Data excerpts
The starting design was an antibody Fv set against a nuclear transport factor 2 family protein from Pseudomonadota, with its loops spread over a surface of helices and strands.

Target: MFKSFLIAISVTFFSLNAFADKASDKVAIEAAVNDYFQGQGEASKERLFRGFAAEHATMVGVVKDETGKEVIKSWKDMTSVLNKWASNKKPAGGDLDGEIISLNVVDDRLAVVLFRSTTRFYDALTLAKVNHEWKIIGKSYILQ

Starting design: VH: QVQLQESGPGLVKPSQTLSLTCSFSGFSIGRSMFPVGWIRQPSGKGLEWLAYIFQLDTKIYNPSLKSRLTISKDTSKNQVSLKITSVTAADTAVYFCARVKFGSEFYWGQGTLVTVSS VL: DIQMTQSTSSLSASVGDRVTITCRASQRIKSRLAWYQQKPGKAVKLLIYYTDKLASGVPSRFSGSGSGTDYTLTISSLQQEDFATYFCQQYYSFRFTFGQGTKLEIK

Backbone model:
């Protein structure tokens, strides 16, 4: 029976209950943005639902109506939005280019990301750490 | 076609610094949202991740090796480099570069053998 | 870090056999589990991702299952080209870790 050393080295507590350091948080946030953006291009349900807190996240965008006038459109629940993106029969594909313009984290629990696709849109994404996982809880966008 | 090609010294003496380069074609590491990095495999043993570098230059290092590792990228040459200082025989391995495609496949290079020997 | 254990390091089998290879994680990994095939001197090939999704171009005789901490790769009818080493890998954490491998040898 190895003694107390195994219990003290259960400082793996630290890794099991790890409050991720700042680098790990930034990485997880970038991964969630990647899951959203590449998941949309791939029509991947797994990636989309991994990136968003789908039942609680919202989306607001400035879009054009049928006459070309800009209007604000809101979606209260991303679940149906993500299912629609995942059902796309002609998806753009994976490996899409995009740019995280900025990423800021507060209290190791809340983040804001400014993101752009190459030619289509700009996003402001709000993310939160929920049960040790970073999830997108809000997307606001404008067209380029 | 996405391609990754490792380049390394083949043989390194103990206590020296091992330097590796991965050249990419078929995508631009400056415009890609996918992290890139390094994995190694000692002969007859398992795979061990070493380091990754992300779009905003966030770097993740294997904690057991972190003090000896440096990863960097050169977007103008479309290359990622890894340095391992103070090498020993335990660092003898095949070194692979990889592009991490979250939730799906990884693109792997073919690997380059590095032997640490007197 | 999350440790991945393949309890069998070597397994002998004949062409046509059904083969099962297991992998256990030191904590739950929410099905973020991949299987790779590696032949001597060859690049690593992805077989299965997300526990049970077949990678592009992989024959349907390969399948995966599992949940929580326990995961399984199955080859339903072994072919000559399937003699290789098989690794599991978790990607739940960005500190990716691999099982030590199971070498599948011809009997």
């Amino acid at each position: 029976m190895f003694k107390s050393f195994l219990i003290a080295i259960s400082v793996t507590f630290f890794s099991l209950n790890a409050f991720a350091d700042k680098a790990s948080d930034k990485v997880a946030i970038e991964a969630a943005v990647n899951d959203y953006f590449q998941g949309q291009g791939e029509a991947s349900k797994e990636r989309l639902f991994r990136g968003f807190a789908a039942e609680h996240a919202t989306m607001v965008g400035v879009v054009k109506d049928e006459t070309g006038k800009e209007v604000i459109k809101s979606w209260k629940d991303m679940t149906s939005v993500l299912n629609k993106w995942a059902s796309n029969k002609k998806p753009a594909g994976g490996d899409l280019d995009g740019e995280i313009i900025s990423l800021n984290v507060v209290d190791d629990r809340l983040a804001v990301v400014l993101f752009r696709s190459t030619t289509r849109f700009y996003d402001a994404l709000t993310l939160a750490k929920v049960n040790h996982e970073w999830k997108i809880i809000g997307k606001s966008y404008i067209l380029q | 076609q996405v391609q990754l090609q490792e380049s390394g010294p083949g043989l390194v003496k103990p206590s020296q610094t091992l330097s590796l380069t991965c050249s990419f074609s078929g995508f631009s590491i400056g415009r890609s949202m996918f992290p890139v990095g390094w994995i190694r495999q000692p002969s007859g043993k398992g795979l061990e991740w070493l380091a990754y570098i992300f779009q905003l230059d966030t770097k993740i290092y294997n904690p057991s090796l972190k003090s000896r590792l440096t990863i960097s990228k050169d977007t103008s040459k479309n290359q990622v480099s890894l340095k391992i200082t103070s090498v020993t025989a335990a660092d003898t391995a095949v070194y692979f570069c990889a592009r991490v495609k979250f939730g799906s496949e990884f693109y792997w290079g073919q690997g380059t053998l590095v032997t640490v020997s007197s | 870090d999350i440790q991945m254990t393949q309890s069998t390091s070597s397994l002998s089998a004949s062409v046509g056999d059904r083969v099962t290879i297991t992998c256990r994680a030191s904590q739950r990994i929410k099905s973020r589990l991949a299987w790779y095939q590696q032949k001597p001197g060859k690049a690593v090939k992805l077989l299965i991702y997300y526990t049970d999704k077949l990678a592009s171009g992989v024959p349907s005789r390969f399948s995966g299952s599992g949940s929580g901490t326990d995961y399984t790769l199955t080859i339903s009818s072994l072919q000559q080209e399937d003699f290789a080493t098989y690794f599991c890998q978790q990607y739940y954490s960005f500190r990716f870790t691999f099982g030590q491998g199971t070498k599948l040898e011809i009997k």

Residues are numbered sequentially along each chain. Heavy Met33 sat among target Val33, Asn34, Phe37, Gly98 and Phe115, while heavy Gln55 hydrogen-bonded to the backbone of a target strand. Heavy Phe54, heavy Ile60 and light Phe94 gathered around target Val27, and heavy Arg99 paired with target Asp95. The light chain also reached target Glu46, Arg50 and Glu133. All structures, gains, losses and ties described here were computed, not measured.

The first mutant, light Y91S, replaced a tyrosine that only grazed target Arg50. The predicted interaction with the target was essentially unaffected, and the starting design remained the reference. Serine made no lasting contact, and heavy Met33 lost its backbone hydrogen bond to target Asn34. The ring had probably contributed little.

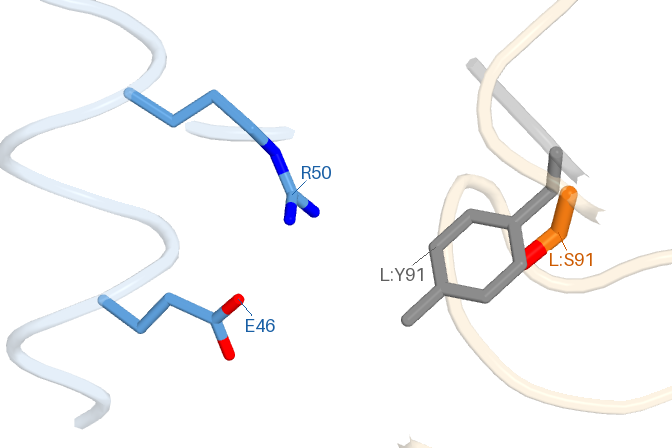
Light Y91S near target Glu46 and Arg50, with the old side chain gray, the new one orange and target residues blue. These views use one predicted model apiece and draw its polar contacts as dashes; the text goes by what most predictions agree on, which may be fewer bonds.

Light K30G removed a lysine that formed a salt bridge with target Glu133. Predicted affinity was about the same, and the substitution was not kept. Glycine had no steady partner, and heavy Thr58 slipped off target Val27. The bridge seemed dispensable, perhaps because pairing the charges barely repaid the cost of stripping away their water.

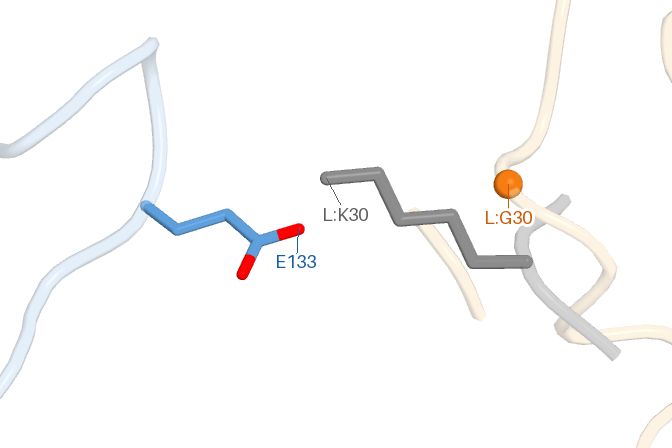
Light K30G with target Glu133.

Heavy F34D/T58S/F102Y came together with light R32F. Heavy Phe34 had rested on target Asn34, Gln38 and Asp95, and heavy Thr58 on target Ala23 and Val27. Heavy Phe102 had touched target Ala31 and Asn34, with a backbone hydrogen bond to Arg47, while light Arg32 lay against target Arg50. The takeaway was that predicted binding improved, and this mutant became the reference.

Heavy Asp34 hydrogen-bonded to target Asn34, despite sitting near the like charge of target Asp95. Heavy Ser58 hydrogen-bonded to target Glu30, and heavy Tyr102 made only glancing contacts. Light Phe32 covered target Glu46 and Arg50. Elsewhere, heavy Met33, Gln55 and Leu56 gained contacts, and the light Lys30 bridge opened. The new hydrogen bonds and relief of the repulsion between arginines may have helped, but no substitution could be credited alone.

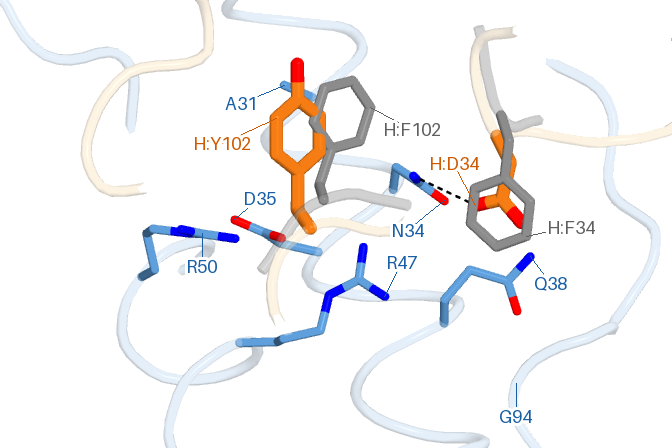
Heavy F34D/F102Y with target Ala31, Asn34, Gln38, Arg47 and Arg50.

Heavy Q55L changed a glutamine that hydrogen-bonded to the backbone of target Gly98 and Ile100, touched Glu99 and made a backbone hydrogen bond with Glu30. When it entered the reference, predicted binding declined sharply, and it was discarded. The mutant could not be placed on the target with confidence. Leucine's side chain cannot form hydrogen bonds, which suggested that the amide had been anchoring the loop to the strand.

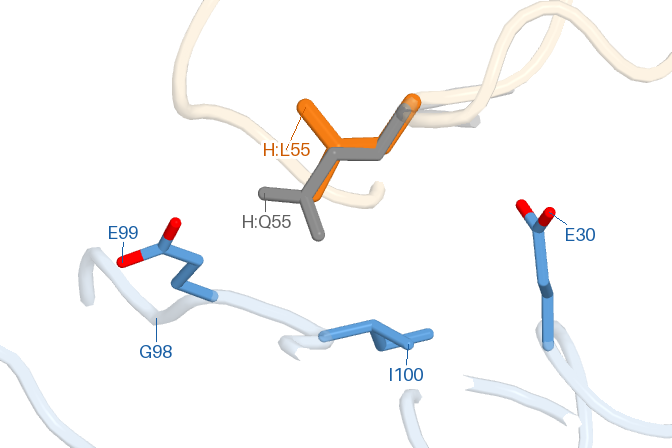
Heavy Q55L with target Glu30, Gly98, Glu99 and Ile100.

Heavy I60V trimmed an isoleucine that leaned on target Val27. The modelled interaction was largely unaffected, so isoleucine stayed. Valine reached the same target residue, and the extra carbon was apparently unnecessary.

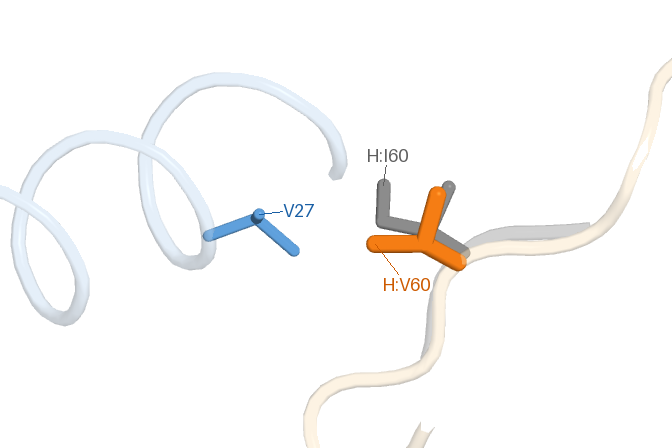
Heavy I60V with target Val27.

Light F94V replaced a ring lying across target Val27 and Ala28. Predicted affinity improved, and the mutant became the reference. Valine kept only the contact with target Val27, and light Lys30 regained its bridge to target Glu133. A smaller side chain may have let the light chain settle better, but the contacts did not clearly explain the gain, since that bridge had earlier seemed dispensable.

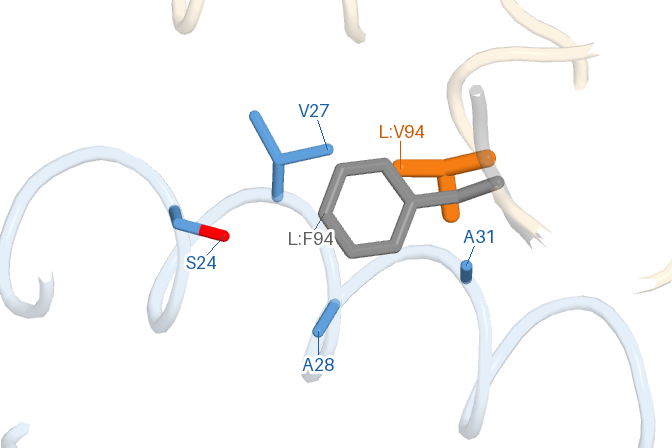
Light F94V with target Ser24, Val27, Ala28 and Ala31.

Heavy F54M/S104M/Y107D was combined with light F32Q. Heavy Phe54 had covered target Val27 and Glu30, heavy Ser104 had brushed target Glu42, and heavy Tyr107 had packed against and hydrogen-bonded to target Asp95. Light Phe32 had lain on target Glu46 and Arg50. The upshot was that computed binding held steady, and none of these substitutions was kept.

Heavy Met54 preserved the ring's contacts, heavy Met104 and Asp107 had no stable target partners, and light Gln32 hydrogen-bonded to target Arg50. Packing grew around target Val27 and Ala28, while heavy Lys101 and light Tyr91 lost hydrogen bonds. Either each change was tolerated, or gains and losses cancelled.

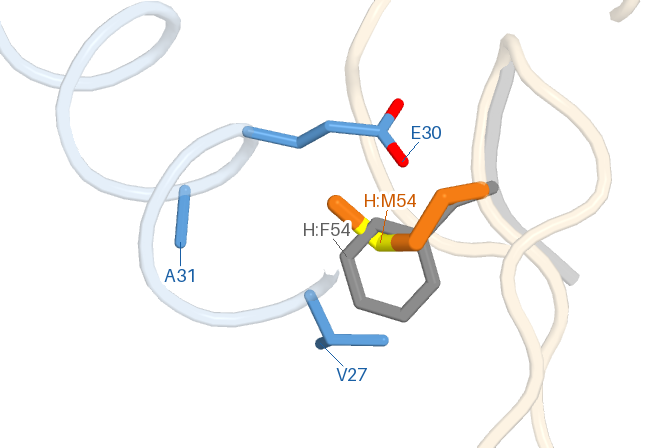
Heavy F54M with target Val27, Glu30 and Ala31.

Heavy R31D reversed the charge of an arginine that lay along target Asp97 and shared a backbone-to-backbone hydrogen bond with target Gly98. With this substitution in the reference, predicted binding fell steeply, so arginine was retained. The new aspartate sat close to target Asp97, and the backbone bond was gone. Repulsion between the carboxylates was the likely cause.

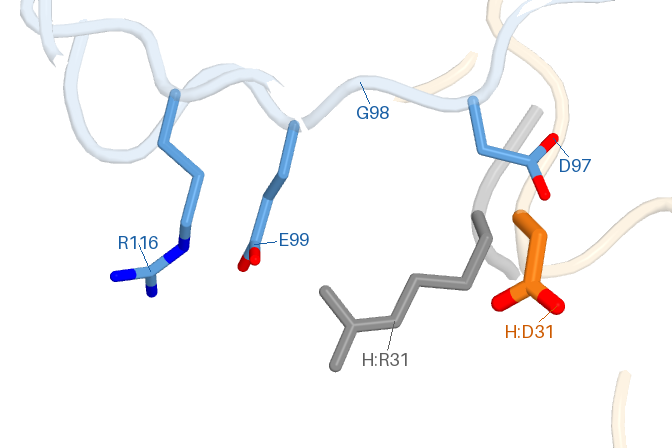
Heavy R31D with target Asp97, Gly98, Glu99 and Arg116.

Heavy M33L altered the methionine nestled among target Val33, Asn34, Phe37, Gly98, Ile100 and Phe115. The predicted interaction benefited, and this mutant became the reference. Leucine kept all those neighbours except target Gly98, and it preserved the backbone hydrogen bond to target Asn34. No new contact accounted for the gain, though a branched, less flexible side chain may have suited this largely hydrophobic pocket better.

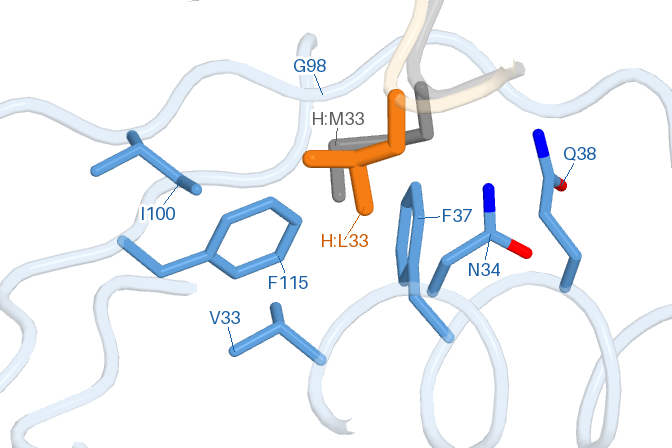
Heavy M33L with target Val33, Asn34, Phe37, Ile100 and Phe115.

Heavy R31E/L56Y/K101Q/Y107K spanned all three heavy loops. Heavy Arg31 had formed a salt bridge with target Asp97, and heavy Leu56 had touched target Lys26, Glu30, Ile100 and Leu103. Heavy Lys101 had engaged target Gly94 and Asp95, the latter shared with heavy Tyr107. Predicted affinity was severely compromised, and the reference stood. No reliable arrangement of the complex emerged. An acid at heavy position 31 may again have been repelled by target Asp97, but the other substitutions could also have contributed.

(WHAT IS BEING ASKED) Every line above from the line with "Light K30G with target Glu133." to the line with "Heavy F34D/T58S/F102Y came", both included, must be reproduced exactly, and no other line may appear.

(RESPONSE BELOW)
Light K30G with target Glu133.

Heavy F34D/T58S/F102Y came together with light R32F. Heavy Phe34 had rested on target Asn34, Gln38 and Asp95, and heavy Thr58 on target Ala23 and Val27. Heavy Phe102 had touched target Ala31 and Asn34, with a backbone hydrogen bond to Arg47, while light Arg32 lay against target Arg50. The takeaway was that predicted binding improved, and this mutant became the reference.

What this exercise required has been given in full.